## [AIM OF THE EXERCISE]
Retype the following records exactly and exclude the pictures.
** Opening SOURCE MATERIAL block **
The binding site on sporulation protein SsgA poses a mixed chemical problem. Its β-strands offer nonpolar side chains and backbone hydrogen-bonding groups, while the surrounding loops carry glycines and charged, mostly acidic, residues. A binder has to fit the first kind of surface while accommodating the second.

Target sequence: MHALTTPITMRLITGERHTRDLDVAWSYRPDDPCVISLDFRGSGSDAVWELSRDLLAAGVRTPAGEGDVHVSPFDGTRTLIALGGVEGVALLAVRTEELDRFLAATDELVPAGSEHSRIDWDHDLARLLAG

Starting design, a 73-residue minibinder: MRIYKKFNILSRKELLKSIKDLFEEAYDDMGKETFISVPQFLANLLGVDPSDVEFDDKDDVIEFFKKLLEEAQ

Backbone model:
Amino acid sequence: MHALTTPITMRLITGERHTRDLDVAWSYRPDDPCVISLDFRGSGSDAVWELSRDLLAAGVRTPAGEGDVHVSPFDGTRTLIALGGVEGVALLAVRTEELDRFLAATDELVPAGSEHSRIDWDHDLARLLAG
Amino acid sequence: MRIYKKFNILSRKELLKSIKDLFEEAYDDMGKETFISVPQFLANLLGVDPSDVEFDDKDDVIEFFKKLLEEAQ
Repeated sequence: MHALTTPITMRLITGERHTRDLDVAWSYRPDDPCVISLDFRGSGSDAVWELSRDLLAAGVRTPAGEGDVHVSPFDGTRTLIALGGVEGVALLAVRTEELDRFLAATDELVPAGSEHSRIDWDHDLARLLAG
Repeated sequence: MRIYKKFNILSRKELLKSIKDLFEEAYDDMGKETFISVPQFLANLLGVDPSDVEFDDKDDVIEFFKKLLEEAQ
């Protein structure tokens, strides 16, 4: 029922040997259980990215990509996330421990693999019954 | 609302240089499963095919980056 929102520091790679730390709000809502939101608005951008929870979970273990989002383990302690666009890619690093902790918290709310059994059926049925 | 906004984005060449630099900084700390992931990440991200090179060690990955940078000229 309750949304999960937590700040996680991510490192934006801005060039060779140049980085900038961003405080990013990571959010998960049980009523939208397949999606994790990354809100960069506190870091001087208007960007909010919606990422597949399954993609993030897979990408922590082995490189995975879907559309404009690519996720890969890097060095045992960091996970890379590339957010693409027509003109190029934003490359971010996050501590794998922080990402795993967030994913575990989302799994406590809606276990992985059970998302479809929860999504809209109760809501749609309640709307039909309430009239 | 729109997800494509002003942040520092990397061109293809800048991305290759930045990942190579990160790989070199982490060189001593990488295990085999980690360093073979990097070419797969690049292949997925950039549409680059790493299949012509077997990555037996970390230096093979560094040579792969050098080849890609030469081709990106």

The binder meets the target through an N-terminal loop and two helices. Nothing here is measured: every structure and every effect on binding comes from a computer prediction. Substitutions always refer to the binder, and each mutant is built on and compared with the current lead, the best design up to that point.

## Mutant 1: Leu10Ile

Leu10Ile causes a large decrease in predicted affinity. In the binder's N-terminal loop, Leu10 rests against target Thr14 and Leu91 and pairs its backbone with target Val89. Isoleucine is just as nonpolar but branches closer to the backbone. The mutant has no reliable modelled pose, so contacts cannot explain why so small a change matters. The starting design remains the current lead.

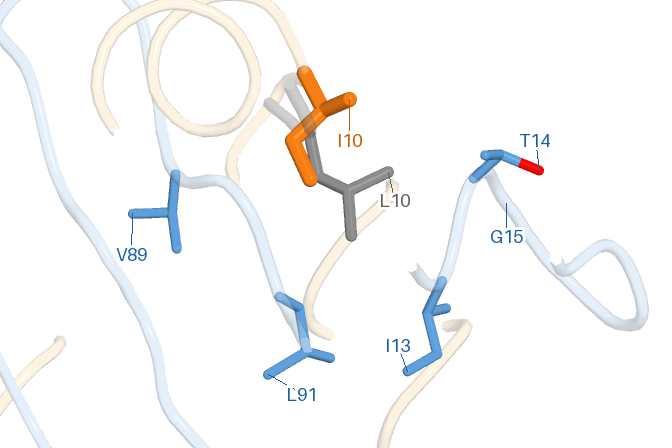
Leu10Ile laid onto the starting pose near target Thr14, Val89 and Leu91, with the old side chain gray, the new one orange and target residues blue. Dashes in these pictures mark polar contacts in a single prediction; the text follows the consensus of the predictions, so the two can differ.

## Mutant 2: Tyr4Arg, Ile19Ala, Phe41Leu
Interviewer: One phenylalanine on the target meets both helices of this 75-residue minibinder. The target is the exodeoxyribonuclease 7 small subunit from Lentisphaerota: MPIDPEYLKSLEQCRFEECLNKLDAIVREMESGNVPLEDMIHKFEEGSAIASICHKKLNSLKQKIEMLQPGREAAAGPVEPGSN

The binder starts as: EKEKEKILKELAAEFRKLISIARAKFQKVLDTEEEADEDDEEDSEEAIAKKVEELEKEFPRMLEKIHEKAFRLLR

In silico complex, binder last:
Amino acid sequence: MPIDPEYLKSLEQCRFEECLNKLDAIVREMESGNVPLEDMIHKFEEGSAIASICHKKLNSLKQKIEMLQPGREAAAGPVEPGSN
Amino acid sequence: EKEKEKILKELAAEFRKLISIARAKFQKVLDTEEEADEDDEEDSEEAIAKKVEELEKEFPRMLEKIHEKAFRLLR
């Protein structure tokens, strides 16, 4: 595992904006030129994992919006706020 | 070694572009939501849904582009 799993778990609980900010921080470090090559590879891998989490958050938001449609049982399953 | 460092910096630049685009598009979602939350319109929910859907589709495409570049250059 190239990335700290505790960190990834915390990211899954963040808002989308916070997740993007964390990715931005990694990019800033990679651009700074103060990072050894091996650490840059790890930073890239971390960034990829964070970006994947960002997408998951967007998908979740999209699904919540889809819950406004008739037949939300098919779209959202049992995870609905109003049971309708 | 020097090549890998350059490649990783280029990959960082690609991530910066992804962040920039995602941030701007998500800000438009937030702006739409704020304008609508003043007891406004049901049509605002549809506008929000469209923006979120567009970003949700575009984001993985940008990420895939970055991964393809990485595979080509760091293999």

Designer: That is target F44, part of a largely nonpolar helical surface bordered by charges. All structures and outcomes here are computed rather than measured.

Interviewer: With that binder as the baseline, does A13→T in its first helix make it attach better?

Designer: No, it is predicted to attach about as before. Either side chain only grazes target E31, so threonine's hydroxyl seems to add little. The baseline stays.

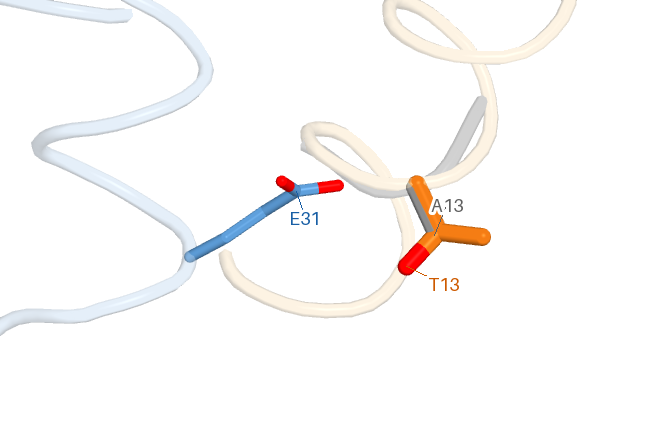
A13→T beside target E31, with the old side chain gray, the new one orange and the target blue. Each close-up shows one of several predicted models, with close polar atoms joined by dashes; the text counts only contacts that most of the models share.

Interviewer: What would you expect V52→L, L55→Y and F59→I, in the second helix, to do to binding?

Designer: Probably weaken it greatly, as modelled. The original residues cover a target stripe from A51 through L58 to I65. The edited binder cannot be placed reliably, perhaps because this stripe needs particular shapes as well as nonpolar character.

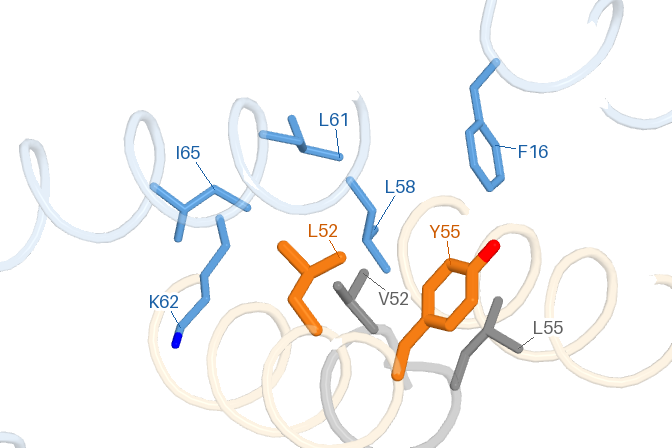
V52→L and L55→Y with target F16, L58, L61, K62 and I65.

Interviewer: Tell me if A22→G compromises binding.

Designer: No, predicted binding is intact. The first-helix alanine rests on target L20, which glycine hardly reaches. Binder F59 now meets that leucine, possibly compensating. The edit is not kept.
** Closing SOURCE MATERIAL block **
## [EXERCISE RESULT]
The binding site on sporulation protein SsgA poses a mixed chemical problem. Its β-strands offer nonpolar side chains and backbone hydrogen-bonding groups, while the surrounding loops carry glycines and charged, mostly acidic, residues. A binder has to fit the first kind of surface while accommodating the second.

Target sequence: MHALTTPITMRLITGERHTRDLDVAWSYRPDDPCVISLDFRGSGSDAVWELSRDLLAAGVRTPAGEGDVHVSPFDGTRTLIALGGVEGVALLAVRTEELDRFLAATDELVPAGSEHSRIDWDHDLARLLAG

Starting design, a 73-residue minibinder: MRIYKKFNILSRKELLKSIKDLFEEAYDDMGKETFISVPQFLANLLGVDPSDVEFDDKDDVIEFFKKLLEEAQ

Backbone model:
Amino acid sequence: MHALTTPITMRLITGERHTRDLDVAWSYRPDDPCVISLDFRGSGSDAVWELSRDLLAAGVRTPAGEGDVHVSPFDGTRTLIALGGVEGVALLAVRTEELDRFLAATDELVPAGSEHSRIDWDHDLARLLAG
Amino acid sequence: MRIYKKFNILSRKELLKSIKDLFEEAYDDMGKETFISVPQFLANLLGVDPSDVEFDDKDDVIEFFKKLLEEAQ
Repeated sequence: MHALTTPITMRLITGERHTRDLDVAWSYRPDDPCVISLDFRGSGSDAVWELSRDLLAAGVRTPAGEGDVHVSPFDGTRTLIALGGVEGVALLAVRTEELDRFLAATDELVPAGSEHSRIDWDHDLARLLAG
Repeated sequence: MRIYKKFNILSRKELLKSIKDLFEEAYDDMGKETFISVPQFLANLLGVDPSDVEFDDKDDVIEFFKKLLEEAQ
């Protein structure tokens, strides 16, 4: 029922040997259980990215990509996330421990693999019954 | 609302240089499963095919980056 929102520091790679730390709000809502939101608005951008929870979970273990989002383990302690666009890619690093902790918290709310059994059926049925 | 906004984005060449630099900084700390992931990440991200090179060690990955940078000229 309750949304999960937590700040996680991510490192934006801005060039060779140049980085900038961003405080990013990571959010998960049980009523939208397949999606994790990354809100960069506190870091001087208007960007909010919606990422597949399954993609993030897979990408922590082995490189995975879907559309404009690519996720890969890097060095045992960091996970890379590339957010693409027509003109190029934003490359971010996050501590794998922080990402795993967030994913575990989302799994406590809606276990992985059970998302479809929860999504809209109760809501749609309640709307039909309430009239 | 729109997800494509002003942040520092990397061109293809800048991305290759930045990942190579990160790989070199982490060189001593990488295990085999980690360093073979990097070419797969690049292949997925950039549409680059790493299949012509077997990555037996970390230096093979560094040579792969050098080849890609030469081709990106």

The binder meets the target through an N-terminal loop and two helices. Nothing here is measured: every structure and every effect on binding comes from a computer prediction. Substitutions always refer to the binder, and each mutant is built on and compared with the current lead, the best design up to that point.

## Mutant 1: Leu10Ile

Leu10Ile causes a large decrease in predicted affinity. In the binder's N-terminal loop, Leu10 rests against target Thr14 and Leu91 and pairs its backbone with target Val89. Isoleucine is just as nonpolar but branches closer to the backbone. The mutant has no reliable modelled pose, so contacts cannot explain why so small a change matters. The starting design remains the current lead.

Leu10Ile laid onto the starting pose near target Thr14, Val89 and Leu91, with the old side chain gray, the new one orange and target residues blue. Dashes in these pictures mark polar contacts in a single prediction; the text follows the consensus of the predictions, so the two can differ.

## Mutant 2: Tyr4Arg, Ile19Ala, Phe41Leu
Interviewer: One phenylalanine on the target meets both helices of this 75-residue minibinder. The target is the exodeoxyribonuclease 7 small subunit from Lentisphaerota: MPIDPEYLKSLEQCRFEECLNKLDAIVREMESGNVPLEDMIHKFEEGSAIASICHKKLNSLKQKIEMLQPGREAAAGPVEPGSN

The binder starts as: EKEKEKILKELAAEFRKLISIARAKFQKVLDTEEEADEDDEEDSEEAIAKKVEELEKEFPRMLEKIHEKAFRLLR

In silico complex, binder last:
Amino acid sequence: MPIDPEYLKSLEQCRFEECLNKLDAIVREMESGNVPLEDMIHKFEEGSAIASICHKKLNSLKQKIEMLQPGREAAAGPVEPGSN
Amino acid sequence: EKEKEKILKELAAEFRKLISIARAKFQKVLDTEEEADEDDEEDSEEAIAKKVEELEKEFPRMLEKIHEKAFRLLR
């Protein structure tokens, strides 16, 4: 595992904006030129994992919006706020 | 070694572009939501849904582009 799993778990609980900010921080470090090559590879891998989490958050938001449609049982399953 | 460092910096630049685009598009979602939350319109929910859907589709495409570049250059 190239990335700290505790960190990834915390990211899954963040808002989308916070997740993007964390990715931005990694990019800033990679651009700074103060990072050894091996650490840059790890930073890239971390960034990829964070970006994947960002997408998951967007998908979740999209699904919540889809819950406004008739037949939300098919779209959202049992995870609905109003049971309708 | 020097090549890998350059490649990783280029990959960082690609991530910066992804962040920039995602941030701007998500800000438009937030702006739409704020304008609508003043007891406004049901049509605002549809506008929000469209923006979120567009970003949700575009984001993985940008990420895939970055991964393809990485595979080509760091293999």

Designer: That is target F44, part of a largely nonpolar helical surface bordered by charges. All structures and outcomes here are computed rather than measured.

Interviewer: With that binder as the baseline, does A13→T in its first helix make it attach better?

Designer: No, it is predicted to attach about as before. Either side chain only grazes target E31, so threonine's hydroxyl seems to add little. The baseline stays.

A13→T beside target E31, with the old side chain gray, the new one orange and the target blue. Each close-up shows one of several predicted models, with close polar atoms joined by dashes; the text counts only contacts that most of the models share.

Interviewer: What would you expect V52→L, L55→Y and F59→I, in the second helix, to do to binding?

Designer: Probably weaken it greatly, as modelled. The original residues cover a target stripe from A51 through L58 to I65. The edited binder cannot be placed reliably, perhaps because this stripe needs particular shapes as well as nonpolar character.

V52→L and L55→Y with target F16, L58, L61, K62 and I65.

Interviewer: Tell me if A22→G compromises binding.

Designer: No, predicted binding is intact. The first-helix alanine rests on target L20, which glycine hardly reaches. Binder F59 now meets that leucine, possibly compensating. The edit is not kept.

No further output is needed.